(Recorded data)
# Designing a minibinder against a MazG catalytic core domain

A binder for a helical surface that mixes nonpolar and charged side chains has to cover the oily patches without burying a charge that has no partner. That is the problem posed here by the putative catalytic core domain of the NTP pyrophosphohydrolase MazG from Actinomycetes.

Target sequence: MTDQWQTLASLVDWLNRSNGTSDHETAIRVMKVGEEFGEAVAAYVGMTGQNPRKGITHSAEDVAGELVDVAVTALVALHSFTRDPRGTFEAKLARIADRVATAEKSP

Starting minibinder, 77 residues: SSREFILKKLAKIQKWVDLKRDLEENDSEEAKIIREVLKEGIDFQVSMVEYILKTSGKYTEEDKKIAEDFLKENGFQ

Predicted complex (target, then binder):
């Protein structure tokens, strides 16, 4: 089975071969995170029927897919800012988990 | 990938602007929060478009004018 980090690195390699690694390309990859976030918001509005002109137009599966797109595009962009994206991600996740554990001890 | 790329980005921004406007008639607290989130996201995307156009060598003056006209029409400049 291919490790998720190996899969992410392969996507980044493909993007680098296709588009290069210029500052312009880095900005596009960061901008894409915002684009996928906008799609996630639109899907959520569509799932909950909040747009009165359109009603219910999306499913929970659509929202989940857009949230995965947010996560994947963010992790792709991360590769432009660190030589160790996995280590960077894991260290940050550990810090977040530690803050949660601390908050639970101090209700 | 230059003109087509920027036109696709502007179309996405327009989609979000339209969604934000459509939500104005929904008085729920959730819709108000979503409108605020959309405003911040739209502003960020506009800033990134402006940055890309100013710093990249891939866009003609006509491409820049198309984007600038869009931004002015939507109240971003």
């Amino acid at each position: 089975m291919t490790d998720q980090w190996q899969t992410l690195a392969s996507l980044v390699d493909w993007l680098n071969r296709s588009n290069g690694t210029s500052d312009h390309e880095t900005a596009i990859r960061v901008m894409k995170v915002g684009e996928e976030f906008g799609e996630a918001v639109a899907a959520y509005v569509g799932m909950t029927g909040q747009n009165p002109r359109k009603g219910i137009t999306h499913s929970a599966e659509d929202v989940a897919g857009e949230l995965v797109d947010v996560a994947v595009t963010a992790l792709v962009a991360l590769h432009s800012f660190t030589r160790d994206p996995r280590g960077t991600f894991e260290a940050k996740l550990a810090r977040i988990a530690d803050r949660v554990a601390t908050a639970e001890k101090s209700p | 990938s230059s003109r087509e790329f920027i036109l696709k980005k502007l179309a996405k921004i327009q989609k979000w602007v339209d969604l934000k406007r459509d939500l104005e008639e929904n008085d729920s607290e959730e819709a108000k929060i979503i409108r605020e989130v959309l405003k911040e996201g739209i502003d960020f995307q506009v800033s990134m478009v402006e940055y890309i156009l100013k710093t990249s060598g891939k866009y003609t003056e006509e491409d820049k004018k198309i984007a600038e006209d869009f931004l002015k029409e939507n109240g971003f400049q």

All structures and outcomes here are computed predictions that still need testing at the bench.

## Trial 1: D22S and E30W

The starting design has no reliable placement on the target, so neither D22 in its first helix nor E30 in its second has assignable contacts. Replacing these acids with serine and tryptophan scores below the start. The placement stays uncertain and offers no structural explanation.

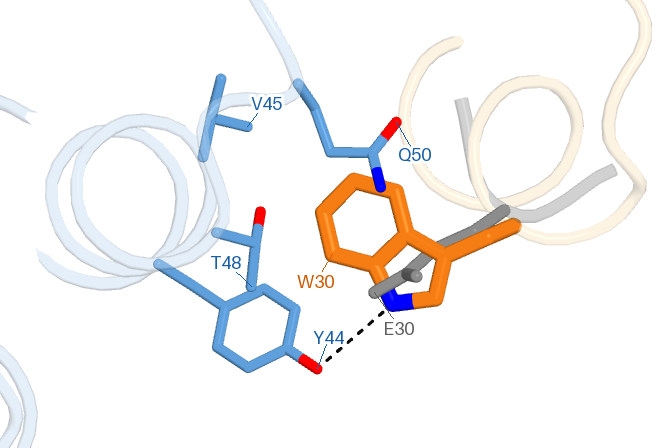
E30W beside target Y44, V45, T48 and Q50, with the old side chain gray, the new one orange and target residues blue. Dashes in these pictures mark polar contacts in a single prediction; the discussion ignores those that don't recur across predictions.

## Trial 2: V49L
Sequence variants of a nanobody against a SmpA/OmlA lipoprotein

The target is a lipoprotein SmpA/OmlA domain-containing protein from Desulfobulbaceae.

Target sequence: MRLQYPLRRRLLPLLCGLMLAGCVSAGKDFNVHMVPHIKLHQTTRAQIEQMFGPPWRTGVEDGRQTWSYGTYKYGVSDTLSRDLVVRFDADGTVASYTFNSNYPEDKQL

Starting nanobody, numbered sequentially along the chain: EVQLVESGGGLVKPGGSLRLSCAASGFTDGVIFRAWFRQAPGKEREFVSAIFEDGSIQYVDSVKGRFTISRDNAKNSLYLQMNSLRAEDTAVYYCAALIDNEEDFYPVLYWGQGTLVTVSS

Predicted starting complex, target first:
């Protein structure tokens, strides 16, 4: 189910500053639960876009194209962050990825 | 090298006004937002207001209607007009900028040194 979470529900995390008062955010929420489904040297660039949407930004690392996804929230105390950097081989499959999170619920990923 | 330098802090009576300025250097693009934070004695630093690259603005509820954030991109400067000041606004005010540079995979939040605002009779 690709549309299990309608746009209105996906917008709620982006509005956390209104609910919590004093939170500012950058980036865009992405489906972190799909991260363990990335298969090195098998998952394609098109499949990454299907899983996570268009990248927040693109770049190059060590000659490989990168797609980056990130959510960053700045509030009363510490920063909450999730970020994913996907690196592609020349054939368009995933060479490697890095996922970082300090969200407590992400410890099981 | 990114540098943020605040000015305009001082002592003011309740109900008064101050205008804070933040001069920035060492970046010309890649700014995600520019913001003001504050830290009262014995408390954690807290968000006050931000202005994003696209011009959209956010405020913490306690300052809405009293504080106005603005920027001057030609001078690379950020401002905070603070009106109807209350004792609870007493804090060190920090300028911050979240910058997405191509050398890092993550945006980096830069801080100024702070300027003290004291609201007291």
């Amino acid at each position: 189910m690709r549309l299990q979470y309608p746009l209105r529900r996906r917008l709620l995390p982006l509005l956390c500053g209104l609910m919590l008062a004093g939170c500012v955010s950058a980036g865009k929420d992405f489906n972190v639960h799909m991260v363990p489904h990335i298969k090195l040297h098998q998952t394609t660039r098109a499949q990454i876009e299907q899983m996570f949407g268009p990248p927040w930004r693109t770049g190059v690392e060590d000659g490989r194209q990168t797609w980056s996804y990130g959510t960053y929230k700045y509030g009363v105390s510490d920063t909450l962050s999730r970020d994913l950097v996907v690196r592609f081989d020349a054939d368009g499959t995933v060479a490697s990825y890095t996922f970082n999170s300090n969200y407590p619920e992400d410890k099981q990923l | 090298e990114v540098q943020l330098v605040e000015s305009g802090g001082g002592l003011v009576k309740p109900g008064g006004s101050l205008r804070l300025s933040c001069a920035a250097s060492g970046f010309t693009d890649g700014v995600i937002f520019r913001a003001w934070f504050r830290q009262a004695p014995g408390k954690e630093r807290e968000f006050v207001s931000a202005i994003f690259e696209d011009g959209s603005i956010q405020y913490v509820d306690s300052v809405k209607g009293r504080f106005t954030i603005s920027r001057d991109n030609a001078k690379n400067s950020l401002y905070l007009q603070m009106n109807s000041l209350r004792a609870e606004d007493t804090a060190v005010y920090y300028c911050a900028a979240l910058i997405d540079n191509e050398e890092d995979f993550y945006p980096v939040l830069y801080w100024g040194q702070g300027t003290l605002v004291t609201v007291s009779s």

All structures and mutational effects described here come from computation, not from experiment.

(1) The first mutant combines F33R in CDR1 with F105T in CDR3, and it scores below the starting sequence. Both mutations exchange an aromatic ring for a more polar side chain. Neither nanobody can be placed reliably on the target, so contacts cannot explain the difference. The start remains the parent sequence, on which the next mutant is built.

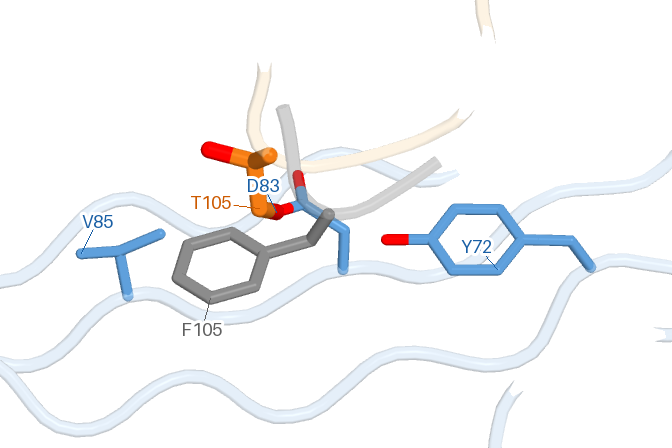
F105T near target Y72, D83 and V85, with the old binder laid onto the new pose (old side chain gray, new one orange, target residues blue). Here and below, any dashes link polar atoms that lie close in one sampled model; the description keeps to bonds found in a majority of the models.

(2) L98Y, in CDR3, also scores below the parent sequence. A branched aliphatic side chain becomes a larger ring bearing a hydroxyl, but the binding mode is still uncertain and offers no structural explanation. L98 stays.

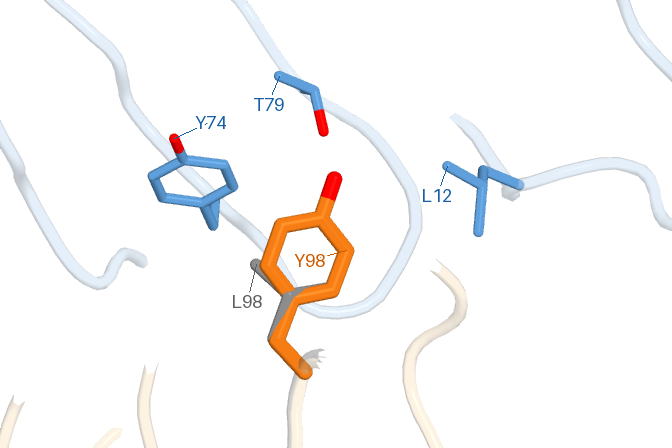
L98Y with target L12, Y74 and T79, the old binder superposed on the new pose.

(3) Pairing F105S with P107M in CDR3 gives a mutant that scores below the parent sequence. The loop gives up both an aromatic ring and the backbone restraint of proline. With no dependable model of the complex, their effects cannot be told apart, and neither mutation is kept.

- [INSTRUCTIONS FOR THE TASK] Print exactly the line containing "L98Y with target" and every line after it through the end of the records above, and nothing else.

- [TASK RESPONSE]
L98Y with target L12, Y74 and T79, the old binder superposed on the new pose.

(3) Pairing F105S with P107M in CDR3 gives a mutant that scores below the parent sequence. The loop gives up both an aromatic ring and the backbone restraint of proline. With no dependable model of the complex, their effects cannot be told apart, and neither mutation is kept.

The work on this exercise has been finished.